* **Task instructions**
Every line of the records below that holds the word "does" should be copied out.
....................
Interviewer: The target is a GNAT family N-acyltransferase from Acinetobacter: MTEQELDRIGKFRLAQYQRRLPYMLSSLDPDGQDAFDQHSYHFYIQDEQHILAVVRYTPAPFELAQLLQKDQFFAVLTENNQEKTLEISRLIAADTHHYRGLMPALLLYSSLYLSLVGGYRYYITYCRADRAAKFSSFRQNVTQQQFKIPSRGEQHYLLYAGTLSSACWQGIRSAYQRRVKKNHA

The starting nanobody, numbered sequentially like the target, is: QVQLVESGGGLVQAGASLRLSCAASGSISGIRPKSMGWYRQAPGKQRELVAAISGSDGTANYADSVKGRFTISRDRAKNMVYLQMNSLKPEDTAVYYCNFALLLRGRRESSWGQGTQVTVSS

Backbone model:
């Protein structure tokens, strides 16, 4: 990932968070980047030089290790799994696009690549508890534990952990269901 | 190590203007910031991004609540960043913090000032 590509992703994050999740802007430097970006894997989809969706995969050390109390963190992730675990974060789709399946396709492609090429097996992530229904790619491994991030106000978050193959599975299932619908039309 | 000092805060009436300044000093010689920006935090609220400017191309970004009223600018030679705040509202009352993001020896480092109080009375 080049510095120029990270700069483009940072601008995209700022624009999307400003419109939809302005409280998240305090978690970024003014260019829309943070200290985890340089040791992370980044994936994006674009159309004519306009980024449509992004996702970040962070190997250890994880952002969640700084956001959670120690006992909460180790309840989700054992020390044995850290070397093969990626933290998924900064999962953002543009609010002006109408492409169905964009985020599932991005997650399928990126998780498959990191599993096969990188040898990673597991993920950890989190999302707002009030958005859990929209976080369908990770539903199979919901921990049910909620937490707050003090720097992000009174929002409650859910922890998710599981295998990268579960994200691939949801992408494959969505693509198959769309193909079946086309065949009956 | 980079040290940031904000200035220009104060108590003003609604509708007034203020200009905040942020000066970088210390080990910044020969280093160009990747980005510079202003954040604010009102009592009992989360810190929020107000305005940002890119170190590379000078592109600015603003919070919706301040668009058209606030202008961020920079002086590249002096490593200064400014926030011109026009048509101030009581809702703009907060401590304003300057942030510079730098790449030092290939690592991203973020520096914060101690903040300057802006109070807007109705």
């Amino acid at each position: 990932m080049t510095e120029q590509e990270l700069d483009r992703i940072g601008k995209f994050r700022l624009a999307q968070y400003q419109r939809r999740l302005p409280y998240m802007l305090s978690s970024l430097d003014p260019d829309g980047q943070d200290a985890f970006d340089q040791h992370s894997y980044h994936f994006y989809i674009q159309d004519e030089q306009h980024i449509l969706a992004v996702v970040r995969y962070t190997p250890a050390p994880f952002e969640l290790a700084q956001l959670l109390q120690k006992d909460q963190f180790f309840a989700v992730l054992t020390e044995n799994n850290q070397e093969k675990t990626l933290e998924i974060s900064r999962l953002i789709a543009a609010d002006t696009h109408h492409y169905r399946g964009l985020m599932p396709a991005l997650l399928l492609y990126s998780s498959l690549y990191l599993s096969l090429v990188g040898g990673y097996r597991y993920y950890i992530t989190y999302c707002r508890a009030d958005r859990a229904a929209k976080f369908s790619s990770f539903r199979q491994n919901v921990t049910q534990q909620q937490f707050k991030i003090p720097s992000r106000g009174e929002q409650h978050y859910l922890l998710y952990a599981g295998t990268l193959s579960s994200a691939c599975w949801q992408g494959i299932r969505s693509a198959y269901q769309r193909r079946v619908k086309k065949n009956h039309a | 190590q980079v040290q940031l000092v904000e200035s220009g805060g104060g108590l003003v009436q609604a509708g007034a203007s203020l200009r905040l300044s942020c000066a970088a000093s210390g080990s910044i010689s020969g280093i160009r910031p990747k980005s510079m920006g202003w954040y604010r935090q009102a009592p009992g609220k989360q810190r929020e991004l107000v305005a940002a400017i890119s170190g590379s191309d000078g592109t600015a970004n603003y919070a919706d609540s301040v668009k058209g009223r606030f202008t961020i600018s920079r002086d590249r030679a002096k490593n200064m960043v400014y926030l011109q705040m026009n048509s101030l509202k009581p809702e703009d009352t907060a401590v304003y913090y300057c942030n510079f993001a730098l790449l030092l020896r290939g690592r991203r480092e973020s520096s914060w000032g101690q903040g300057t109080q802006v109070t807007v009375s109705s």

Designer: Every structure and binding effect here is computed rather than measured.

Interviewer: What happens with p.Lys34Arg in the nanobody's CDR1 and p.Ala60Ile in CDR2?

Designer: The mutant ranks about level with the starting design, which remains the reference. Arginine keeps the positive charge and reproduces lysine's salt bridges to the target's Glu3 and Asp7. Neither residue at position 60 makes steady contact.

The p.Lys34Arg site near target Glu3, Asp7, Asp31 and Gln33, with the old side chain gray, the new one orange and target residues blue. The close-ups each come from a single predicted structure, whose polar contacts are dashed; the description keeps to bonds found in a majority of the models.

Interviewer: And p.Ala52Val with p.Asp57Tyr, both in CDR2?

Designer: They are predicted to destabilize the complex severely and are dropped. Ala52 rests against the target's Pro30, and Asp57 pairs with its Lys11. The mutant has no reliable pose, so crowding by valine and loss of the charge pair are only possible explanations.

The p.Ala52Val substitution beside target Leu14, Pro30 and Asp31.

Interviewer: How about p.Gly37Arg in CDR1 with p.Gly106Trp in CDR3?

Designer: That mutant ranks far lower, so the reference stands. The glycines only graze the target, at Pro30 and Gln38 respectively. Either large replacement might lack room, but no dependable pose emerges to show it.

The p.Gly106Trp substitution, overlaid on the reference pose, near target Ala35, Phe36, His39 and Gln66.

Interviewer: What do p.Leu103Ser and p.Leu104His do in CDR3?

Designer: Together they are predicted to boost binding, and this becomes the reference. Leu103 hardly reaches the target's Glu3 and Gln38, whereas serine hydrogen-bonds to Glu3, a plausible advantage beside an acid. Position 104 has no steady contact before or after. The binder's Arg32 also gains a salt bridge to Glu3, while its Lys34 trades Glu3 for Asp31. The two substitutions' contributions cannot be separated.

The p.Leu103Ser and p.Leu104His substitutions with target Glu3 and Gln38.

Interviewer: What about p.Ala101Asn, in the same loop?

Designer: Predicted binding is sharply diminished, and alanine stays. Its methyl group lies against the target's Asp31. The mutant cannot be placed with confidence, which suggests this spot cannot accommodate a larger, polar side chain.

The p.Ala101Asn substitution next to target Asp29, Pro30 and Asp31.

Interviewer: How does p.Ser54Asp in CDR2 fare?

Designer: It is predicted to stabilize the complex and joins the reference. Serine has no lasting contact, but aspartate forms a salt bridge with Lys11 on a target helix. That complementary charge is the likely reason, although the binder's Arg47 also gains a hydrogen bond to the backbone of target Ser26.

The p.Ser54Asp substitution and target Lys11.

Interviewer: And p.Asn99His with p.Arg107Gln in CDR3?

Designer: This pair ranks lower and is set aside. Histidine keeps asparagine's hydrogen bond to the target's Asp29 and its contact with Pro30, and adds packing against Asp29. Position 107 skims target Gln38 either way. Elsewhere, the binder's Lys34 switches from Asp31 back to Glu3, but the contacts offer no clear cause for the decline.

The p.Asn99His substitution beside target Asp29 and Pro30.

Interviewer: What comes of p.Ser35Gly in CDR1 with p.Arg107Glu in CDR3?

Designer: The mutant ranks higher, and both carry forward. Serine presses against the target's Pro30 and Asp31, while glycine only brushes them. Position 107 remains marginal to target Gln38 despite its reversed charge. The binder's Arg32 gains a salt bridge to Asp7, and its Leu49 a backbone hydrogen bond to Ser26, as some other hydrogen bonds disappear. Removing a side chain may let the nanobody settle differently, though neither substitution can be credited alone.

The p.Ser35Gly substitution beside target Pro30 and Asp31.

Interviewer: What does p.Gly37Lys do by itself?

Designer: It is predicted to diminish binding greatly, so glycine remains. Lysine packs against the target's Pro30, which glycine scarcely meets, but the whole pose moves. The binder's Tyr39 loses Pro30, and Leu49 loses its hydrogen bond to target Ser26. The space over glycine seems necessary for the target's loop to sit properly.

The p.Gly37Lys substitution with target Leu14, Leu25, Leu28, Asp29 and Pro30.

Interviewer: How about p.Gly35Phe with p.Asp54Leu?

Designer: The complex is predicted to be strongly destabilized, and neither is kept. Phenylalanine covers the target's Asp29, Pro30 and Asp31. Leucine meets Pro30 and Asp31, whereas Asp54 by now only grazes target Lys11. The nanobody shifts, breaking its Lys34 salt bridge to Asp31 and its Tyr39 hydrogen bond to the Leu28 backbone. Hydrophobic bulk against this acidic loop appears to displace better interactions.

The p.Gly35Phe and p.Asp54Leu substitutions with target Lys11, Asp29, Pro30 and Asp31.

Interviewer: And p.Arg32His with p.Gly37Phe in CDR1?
....................
* **The completed task**
Interviewer: How does p.Ser54Asp in CDR2 fare?
Interviewer: What does p.Gly37Lys do by itself?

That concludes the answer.